======== THE INPUT

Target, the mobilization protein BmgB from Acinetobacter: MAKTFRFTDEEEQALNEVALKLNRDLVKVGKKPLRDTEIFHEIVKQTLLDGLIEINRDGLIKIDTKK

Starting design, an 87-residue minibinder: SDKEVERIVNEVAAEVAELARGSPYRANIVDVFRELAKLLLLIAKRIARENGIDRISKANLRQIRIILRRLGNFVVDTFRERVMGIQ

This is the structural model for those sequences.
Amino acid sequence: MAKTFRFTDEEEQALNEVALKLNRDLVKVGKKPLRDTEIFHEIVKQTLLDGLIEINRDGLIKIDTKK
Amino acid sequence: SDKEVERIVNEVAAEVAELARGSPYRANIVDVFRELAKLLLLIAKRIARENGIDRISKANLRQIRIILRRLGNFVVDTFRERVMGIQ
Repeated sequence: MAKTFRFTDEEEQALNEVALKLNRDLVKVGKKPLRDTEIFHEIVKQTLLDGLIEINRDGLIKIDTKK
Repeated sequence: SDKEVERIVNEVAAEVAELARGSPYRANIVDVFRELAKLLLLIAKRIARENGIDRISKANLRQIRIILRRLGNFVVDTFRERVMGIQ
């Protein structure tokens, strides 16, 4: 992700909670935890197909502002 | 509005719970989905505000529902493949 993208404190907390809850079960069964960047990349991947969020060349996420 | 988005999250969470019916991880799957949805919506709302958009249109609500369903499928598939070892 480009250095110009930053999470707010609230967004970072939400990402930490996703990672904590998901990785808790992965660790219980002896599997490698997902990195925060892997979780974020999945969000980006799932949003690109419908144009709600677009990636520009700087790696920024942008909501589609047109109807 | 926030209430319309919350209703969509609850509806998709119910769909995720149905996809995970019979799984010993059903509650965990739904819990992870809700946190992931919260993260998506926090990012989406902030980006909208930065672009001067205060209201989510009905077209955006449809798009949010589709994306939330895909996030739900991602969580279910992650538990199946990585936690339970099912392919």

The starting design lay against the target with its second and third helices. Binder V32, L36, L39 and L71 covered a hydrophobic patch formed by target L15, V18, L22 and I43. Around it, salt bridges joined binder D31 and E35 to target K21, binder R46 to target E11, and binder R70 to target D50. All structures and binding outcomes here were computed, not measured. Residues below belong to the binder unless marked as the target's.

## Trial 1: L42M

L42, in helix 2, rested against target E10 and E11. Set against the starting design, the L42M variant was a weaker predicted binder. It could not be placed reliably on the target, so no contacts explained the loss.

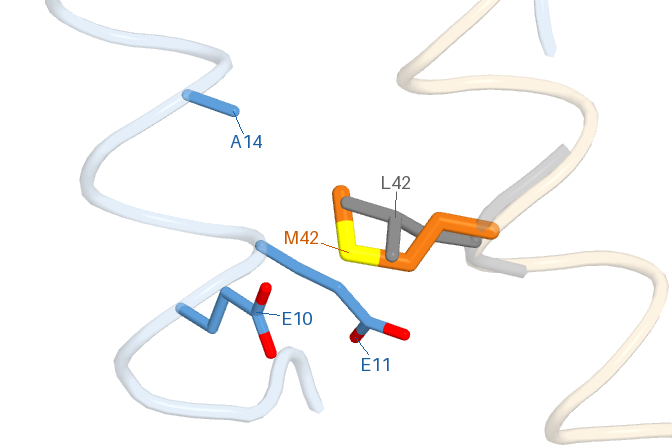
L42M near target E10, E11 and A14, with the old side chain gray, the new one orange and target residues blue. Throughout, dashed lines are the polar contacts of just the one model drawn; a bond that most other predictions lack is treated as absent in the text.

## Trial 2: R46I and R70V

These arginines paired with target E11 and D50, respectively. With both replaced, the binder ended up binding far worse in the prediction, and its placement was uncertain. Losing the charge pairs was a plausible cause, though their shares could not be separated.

================

Starting with the first line of the entries and ending with the line that has "The starting design lay", copy each line exactly and add nothing.

*COMPLETED EXERCISE*:
Target, the mobilization protein BmgB from Acinetobacter: MAKTFRFTDEEEQALNEVALKLNRDLVKVGKKPLRDTEIFHEIVKQTLLDGLIEINRDGLIKIDTKK

Starting design, an 87-residue minibinder: SDKEVERIVNEVAAEVAELARGSPYRANIVDVFRELAKLLLLIAKRIARENGIDRISKANLRQIRIILRRLGNFVVDTFRERVMGIQ

This is the structural model for those sequences.
Amino acid sequence: MAKTFRFTDEEEQALNEVALKLNRDLVKVGKKPLRDTEIFHEIVKQTLLDGLIEINRDGLIKIDTKK
Amino acid sequence: SDKEVERIVNEVAAEVAELARGSPYRANIVDVFRELAKLLLLIAKRIARENGIDRISKANLRQIRIILRRLGNFVVDTFRERVMGIQ
Repeated sequence: MAKTFRFTDEEEQALNEVALKLNRDLVKVGKKPLRDTEIFHEIVKQTLLDGLIEINRDGLIKIDTKK
Repeated sequence: SDKEVERIVNEVAAEVAELARGSPYRANIVDVFRELAKLLLLIAKRIARENGIDRISKANLRQIRIILRRLGNFVVDTFRERVMGIQ
């Protein structure tokens, strides 16, 4: 992700909670935890197909502002 | 509005719970989905505000529902493949 993208404190907390809850079960069964960047990349991947969020060349996420 | 988005999250969470019916991880799957949805919506709302958009249109609500369903499928598939070892 480009250095110009930053999470707010609230967004970072939400990402930490996703990672904590998901990785808790992965660790219980002896599997490698997902990195925060892997979780974020999945969000980006799932949003690109419908144009709600677009990636520009700087790696920024942008909501589609047109109807 | 926030209430319309919350209703969509609850509806998709119910769909995720149905996809995970019979799984010993059903509650965990739904819990992870809700946190992931919260993260998506926090990012989406902030980006909208930065672009001067205060209201989510009905077209955006449809798009949010589709994306939330895909996030739900991602969580279910992650538990199946990585936690339970099912392919």

The starting design lay against the target with its second and third helices. Binder V32, L36, L39 and L71 covered a hydrophobic patch formed by target L15, V18, L22 and I43. Around it, salt bridges joined binder D31 and E35 to target K21, binder R46 to target E11, and binder R70 to target D50. All structures and binding outcomes here were computed, not measured. Residues below belong to the binder unless marked as the target's.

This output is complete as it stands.